● **TASK REQUIREMENTS**:
From the entries, filter out every line that lacks "site" and copy the rest.

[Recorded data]

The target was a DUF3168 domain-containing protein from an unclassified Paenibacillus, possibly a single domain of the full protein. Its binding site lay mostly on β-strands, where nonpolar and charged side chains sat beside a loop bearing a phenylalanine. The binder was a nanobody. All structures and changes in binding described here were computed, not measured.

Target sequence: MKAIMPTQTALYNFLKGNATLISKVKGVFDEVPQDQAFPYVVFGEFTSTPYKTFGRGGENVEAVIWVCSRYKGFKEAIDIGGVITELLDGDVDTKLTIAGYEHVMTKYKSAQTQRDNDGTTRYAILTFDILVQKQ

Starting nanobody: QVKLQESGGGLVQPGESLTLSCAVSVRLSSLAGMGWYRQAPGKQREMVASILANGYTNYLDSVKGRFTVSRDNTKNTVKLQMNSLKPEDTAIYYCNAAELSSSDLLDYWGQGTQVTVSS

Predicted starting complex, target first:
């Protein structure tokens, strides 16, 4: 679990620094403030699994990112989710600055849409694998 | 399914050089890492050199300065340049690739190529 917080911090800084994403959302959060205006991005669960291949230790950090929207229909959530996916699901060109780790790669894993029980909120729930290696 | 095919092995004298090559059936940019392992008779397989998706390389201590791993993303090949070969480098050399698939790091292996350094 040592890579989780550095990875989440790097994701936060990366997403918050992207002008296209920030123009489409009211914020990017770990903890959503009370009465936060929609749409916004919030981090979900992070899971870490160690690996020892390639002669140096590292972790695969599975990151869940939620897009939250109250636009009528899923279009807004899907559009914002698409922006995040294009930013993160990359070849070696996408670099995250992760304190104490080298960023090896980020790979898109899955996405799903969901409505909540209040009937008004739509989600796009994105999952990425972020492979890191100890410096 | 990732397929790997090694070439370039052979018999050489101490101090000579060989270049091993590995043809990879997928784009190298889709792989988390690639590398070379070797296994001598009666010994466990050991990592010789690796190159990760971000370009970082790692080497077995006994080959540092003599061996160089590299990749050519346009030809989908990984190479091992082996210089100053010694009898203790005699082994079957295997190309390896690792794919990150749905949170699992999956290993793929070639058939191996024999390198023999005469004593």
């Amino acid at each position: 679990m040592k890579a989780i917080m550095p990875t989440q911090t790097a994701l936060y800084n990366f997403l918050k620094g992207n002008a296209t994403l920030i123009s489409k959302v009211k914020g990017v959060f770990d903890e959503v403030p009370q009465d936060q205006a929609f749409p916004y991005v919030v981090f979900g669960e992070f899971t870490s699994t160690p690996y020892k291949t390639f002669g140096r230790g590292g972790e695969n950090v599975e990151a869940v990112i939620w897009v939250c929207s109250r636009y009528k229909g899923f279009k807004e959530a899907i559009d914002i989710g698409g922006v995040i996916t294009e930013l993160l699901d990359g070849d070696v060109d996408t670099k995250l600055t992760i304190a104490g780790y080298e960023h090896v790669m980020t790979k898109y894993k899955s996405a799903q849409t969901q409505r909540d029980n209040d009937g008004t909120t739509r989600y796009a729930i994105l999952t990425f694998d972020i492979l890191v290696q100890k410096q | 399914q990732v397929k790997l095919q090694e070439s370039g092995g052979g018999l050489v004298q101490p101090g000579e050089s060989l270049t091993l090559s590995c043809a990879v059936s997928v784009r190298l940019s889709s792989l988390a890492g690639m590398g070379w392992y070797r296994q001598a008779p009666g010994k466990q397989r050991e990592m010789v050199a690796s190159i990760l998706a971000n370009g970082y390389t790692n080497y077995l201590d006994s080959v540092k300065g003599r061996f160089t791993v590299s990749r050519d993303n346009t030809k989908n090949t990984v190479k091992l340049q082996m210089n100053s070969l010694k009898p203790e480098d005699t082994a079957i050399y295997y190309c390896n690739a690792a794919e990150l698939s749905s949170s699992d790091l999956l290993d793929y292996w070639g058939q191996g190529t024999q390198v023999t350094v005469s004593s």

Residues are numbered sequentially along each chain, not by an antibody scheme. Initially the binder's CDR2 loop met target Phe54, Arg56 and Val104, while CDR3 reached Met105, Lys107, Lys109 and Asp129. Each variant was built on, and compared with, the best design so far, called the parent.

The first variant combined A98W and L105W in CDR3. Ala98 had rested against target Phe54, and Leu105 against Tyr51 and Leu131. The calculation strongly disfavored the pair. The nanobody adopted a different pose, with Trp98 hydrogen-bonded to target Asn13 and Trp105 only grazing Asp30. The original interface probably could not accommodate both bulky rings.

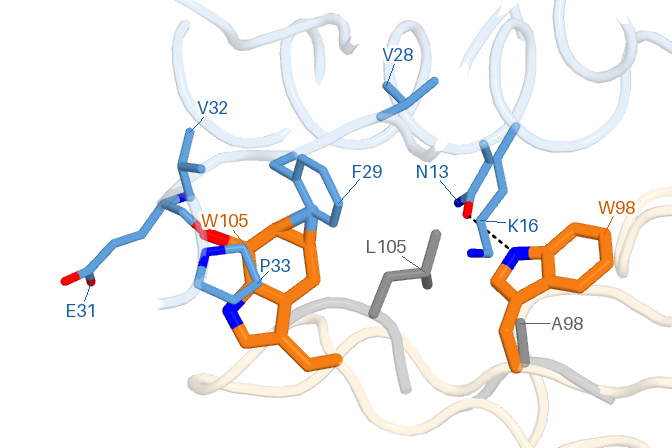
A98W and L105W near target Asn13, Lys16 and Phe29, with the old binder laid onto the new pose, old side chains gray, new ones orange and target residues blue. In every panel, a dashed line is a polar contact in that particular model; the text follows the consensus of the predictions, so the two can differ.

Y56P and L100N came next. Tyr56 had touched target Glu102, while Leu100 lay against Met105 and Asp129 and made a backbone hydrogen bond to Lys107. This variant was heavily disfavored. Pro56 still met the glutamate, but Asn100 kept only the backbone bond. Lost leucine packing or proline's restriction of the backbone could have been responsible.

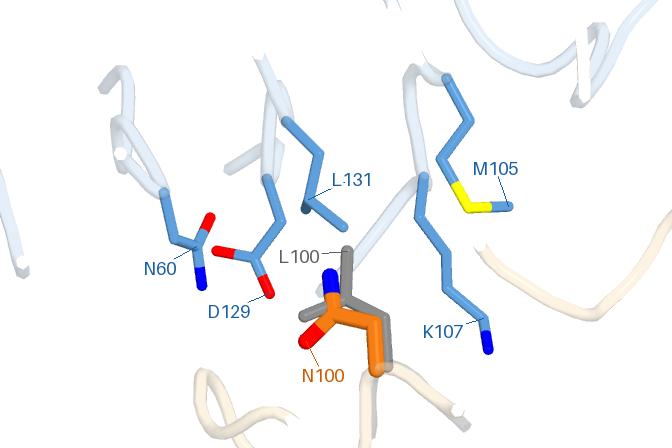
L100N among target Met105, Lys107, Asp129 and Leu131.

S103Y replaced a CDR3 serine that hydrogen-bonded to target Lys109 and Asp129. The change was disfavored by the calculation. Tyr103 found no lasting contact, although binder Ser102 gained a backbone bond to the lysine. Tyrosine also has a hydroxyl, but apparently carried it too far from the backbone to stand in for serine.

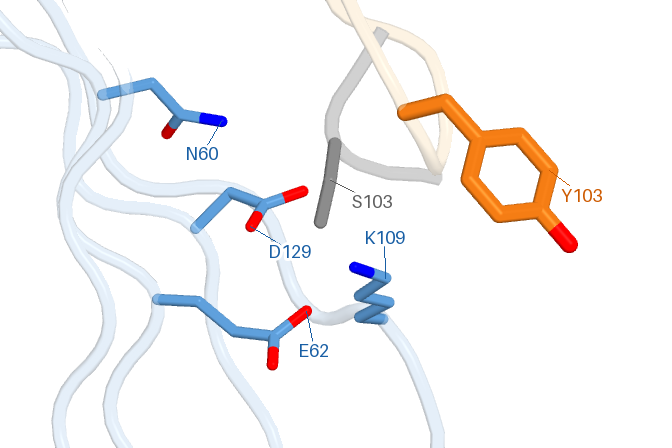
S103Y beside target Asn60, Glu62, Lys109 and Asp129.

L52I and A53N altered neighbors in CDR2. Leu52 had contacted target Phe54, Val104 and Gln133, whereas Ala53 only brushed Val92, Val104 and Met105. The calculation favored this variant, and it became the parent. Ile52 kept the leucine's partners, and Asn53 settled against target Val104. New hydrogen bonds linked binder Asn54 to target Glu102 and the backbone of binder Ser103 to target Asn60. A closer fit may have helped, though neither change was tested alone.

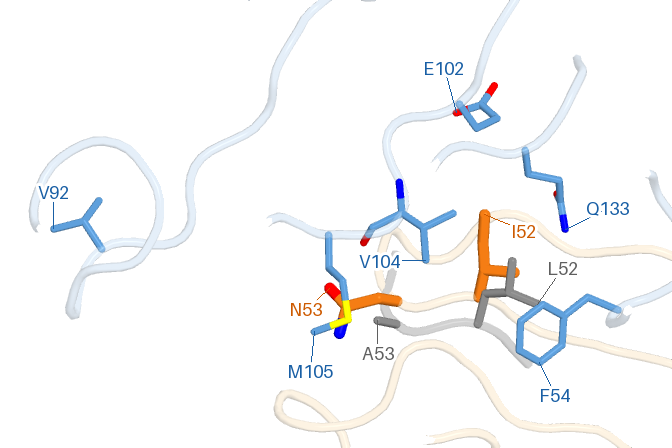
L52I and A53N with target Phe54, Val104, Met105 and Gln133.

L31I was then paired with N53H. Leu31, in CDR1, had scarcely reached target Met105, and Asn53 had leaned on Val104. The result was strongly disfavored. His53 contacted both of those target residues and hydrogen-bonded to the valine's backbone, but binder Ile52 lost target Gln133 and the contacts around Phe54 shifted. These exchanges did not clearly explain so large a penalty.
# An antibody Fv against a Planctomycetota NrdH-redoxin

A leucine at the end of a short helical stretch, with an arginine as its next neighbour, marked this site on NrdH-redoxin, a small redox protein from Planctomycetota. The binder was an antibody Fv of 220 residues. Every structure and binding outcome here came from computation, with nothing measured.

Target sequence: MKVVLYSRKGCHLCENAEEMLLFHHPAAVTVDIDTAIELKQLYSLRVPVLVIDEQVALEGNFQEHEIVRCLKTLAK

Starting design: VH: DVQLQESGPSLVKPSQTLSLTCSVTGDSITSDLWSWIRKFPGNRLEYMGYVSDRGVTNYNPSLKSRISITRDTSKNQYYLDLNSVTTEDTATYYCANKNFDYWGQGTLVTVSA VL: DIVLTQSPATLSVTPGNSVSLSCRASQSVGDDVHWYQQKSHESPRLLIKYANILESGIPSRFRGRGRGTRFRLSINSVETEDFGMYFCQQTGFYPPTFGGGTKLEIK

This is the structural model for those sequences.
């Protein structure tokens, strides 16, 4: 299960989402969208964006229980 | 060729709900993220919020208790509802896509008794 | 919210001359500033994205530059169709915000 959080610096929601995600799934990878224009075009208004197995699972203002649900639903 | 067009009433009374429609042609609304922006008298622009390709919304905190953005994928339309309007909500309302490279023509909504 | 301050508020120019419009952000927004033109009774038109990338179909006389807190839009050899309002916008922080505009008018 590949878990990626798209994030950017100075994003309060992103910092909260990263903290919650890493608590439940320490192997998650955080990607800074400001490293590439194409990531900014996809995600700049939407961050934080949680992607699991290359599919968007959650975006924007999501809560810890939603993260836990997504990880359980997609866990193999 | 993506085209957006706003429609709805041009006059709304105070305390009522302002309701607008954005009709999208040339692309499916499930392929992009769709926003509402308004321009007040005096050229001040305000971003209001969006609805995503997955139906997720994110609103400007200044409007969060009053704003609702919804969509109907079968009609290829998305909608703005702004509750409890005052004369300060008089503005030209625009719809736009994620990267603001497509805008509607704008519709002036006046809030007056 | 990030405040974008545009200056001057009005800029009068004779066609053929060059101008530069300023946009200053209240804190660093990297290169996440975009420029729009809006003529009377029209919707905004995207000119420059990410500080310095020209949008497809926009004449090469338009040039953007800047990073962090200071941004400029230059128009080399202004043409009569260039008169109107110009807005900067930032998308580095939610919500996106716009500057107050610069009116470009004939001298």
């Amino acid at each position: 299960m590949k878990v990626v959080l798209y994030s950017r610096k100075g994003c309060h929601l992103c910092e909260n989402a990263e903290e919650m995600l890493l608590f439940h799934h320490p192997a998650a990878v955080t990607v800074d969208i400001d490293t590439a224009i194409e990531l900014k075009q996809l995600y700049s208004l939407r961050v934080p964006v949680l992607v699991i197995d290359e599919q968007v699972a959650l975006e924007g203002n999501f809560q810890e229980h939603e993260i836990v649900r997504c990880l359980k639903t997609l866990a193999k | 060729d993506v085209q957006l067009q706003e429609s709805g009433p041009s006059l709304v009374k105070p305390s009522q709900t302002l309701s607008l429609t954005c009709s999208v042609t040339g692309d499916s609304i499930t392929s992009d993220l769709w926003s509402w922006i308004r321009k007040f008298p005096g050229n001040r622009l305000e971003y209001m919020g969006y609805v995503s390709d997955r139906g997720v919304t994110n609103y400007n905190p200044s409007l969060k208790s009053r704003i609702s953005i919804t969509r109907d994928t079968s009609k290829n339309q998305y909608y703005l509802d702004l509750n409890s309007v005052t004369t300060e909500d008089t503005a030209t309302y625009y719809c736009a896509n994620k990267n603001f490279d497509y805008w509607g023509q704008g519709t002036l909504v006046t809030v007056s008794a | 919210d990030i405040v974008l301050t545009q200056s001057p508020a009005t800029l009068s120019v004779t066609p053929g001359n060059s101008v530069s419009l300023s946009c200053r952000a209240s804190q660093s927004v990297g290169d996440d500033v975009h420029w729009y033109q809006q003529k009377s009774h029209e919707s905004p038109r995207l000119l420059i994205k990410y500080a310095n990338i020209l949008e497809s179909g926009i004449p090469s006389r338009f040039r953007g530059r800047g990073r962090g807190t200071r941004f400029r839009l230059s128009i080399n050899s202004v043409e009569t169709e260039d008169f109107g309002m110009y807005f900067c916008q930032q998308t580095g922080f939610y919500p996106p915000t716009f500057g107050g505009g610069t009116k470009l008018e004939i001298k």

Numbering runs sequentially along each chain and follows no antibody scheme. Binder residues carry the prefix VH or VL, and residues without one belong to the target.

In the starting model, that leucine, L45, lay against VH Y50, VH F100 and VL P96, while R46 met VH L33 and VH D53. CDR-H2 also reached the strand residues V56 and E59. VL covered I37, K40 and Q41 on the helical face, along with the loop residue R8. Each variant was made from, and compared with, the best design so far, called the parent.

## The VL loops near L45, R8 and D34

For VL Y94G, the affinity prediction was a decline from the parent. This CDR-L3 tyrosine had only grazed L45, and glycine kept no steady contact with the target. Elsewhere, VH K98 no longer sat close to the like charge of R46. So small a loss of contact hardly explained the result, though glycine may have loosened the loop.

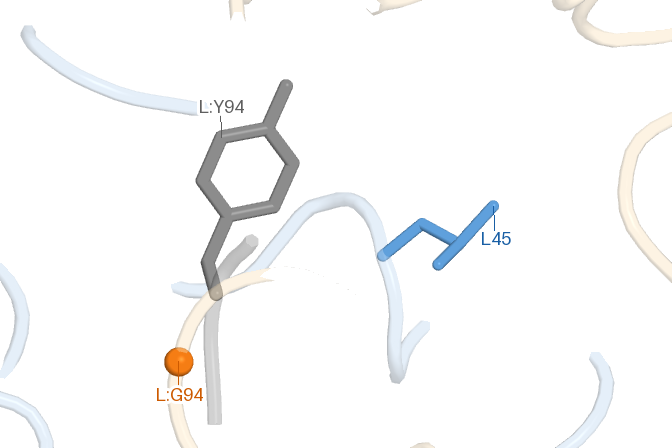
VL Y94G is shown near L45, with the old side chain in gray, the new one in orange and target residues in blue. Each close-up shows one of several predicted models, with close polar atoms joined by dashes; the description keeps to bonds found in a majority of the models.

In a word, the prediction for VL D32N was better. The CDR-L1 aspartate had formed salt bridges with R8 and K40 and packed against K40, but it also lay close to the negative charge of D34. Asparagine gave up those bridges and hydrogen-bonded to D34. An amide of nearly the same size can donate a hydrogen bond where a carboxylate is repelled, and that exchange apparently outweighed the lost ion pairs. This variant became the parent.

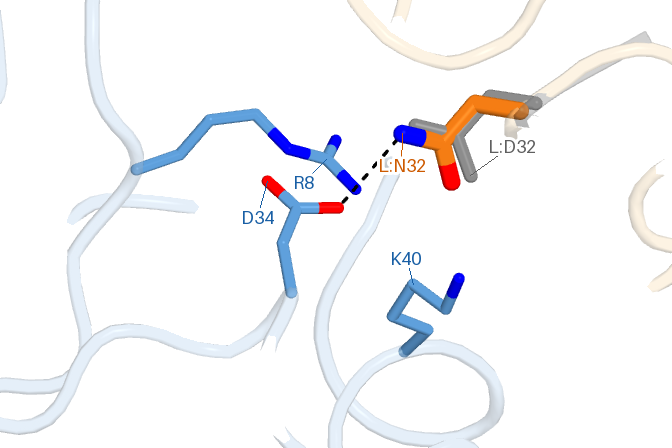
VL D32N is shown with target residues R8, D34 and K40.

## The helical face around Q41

● **TASK RESULT**:
The target was a DUF3168 domain-containing protein from an unclassified Paenibacillus, possibly a single domain of the full protein. Its binding site lay mostly on β-strands, where nonpolar and charged side chains sat beside a loop bearing a phenylalanine. The binder was a nanobody. All structures and changes in binding described here were computed, not measured.
A leucine at the end of a short helical stretch, with an arginine as its next neighbour, marked this site on NrdH-redoxin, a small redox protein from Planctomycetota. The binder was an antibody Fv of 220 residues. Every structure and binding outcome here came from computation, with nothing measured.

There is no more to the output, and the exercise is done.